Nada mais premonitório que o fato de Zweig ter se suicidado nas montanhas do Rio de Janeiro. A construção do futuro começa bem antes dele chegar, como sabem os mais bem sucedidos sucessos da história – e também os desastres. Um improviso bem planejado é a melhor narrativa da história. A eleição deste ano parece adiar o debate sobre o futuro. É tudo imediato, para convencer nem sempre para construir. Seja porque há fome no país, seja porque há guerra na Ucrânia, ou porque há perigos na esquina. Afinal, eles vencerão. E eles estarão no governo - independente de que grupo político seja eleito.
Mas o que significa a vitória de alguns para tantos outros? Afinal, o governo tem lá seus milhares de cargos de confiança para satisfazer aliados vistam eles azul, rosa ou vermelho. Estes estarão contemplados. Só que os eleitores são 156 milhões, e os governados passam de duas centenas de milhões. A estes, pouco foi ofertado em termos de soluções em políticas públicas. Ok, é um chato cobrando algo que ninguém quer saber neste momento! Mas os chatos também escrevem…
E isso porque há um grau de importância na discussão teórica que na prática se torna subdesenvolvimento ou permite a um país avançar. Este campo é do debate eleitoral, da arena política onde há exposição e choque de propostas e ideias divergentes. Bom nessas horas lembrar Robert Dawn e seus estudos sobre quem governa, e as vantagens do sistema democrático na distribuição da riqueza (mesmo com toda concentração de bilhões nas mãos de poucos) em nações desenvolvidas.
Ou Steven Pinker que nos fala disso em seus livros otimistas sobre a evolução promovida pela ciência, capitalismo e liberalismo desde o Iluminismo, revolução industrial e tecnológica. Os dados estão lá para serem vistos e a realidade realmente foi transformada. Muito pela luz de debates e avaliação de propostas.
Mas é essencial também entender porque alguns países não conseguiram ter os mesmos resultados que as nações desenvolvidas e ricas. A pergunta é: por que as nações fracassam? E algo de institucional na resposta. Construir um país é algo que exige esforço, trabalho, persistência e alguma sorte.
Comparar o Brasil com os Estados Unidos nos últimos tempos se tornou comum, até porque muitos veem ameaças como as ocorridas no Capitólio e preveem consequências piores aqui. É preciso notar, entretanto, que, se lá as coisas se passaram daquela forma, e foram resolvidas internamente, o Brasil não é os Estados Unidos. Instituições fortes garantem mais estabilidade mesmo diante de muita turbulência.

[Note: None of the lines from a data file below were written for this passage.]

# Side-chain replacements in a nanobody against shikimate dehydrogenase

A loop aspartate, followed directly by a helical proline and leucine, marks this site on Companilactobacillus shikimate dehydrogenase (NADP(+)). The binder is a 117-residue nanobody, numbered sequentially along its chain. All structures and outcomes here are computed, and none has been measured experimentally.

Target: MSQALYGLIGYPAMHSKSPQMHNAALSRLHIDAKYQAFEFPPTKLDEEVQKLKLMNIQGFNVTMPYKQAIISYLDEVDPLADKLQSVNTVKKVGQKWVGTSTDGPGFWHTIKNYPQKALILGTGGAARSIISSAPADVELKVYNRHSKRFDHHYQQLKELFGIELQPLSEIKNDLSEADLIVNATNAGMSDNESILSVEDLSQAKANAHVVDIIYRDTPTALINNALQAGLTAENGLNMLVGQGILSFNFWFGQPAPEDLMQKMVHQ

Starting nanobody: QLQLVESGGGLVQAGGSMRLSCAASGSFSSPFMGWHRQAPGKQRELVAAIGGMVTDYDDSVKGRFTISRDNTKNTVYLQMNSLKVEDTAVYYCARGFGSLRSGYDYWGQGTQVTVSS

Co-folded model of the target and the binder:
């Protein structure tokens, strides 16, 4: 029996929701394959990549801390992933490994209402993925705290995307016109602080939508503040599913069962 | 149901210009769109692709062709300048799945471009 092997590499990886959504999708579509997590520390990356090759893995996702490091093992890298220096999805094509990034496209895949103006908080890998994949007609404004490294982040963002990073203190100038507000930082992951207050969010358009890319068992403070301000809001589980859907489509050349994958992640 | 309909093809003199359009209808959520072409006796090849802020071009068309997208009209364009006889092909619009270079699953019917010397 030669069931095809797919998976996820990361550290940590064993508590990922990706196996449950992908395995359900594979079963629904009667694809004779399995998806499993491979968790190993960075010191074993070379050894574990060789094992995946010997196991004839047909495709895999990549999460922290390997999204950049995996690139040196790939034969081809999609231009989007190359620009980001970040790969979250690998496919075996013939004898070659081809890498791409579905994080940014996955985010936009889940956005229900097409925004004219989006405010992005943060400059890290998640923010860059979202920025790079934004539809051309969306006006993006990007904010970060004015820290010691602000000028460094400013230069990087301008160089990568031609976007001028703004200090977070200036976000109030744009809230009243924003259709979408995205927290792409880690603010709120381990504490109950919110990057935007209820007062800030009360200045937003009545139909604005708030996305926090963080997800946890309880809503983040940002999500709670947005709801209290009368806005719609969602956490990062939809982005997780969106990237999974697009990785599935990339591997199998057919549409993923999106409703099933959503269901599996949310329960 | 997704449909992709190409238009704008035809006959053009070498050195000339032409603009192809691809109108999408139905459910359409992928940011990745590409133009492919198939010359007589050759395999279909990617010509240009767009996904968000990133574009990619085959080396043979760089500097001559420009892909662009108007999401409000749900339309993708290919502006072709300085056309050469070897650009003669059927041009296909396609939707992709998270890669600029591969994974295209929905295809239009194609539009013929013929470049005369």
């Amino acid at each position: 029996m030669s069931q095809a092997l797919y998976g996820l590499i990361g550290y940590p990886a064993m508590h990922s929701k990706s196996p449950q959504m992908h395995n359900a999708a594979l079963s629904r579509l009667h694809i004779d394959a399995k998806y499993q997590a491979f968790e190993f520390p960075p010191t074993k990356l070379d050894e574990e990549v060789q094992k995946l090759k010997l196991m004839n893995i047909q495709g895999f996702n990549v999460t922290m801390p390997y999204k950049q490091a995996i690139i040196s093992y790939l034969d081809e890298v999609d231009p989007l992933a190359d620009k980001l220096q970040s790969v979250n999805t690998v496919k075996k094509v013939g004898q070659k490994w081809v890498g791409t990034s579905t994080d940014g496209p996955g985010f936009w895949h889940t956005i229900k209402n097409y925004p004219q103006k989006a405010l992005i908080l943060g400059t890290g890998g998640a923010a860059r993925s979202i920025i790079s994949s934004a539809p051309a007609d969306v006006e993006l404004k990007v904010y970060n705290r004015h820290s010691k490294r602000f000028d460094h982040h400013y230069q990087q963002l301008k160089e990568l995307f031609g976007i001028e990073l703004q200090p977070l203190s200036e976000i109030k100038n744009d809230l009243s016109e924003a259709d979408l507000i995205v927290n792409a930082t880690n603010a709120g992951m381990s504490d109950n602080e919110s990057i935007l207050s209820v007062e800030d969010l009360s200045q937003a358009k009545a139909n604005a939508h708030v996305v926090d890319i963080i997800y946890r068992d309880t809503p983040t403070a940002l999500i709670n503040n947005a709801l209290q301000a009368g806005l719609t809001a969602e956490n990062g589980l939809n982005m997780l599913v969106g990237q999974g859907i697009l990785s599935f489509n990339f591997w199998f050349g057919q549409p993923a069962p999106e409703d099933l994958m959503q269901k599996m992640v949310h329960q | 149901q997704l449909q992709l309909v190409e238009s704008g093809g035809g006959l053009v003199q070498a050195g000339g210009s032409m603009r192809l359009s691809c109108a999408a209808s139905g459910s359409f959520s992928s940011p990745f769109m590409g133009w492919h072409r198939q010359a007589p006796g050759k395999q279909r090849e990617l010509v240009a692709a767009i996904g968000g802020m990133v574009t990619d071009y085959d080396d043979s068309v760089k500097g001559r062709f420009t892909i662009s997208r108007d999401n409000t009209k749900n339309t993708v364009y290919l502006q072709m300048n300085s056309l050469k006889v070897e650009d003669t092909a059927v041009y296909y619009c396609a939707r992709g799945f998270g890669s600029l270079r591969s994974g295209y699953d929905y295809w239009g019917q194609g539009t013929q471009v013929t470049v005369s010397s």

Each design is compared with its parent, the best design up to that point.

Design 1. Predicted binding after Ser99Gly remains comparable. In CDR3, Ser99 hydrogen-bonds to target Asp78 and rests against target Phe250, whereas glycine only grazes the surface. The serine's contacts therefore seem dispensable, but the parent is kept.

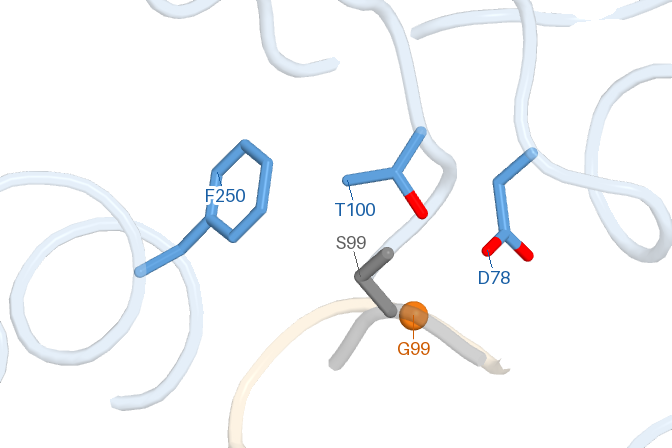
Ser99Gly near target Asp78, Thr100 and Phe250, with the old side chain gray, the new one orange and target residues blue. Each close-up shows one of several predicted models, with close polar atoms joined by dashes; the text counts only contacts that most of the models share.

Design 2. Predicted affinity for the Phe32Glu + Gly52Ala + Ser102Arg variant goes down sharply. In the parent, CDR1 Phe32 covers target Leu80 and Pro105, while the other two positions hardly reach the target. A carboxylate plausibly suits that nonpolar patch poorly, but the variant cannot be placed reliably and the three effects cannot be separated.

Após o resultado das urnas, os fatos serão diferentes e suas repercussões certamente terão diferentes nuances. Até porque uma potência militar e econômica daquele tamanho inspira certo cuidado no trato diplomático e inibe críticas abertas de outros países. A falta de poderio militar e a dependência de mercados do país poderá ter outra toada. E é bom lembrar que o empresariado nacional é globalizado, não porque o queira, mas porque nossos mercados compradores são múltiplos, distribuídos em todos continentes e fragmentados. E estamos longe de alguns dos maiores compradores, mas perto dos maiores influenciadores da geopolítica internacional.
Discute-se economia e as implicações de diferentes tendências políticas no futuro posicionamento do país na campanha eleitoral? Pouco ou quase nada. Nada se fala sobre política internacional neste momento. Na verdade, nem o Itamaraty tem falado sobre o tema, diante de um momento interno complexo e de um contexto internacional ainda sem clareza.
Adota-se uma postura distraída. O tempo passa, e se espera o vencedor planejar o futuro. Mas isso deve acontecer só quando o futuro já tiver chegado. Assistimos ao jogo da geral, enquanto os times questionam o VAR. Pode ser um pouco tarde para desinterditar o debate essencial sobre o país.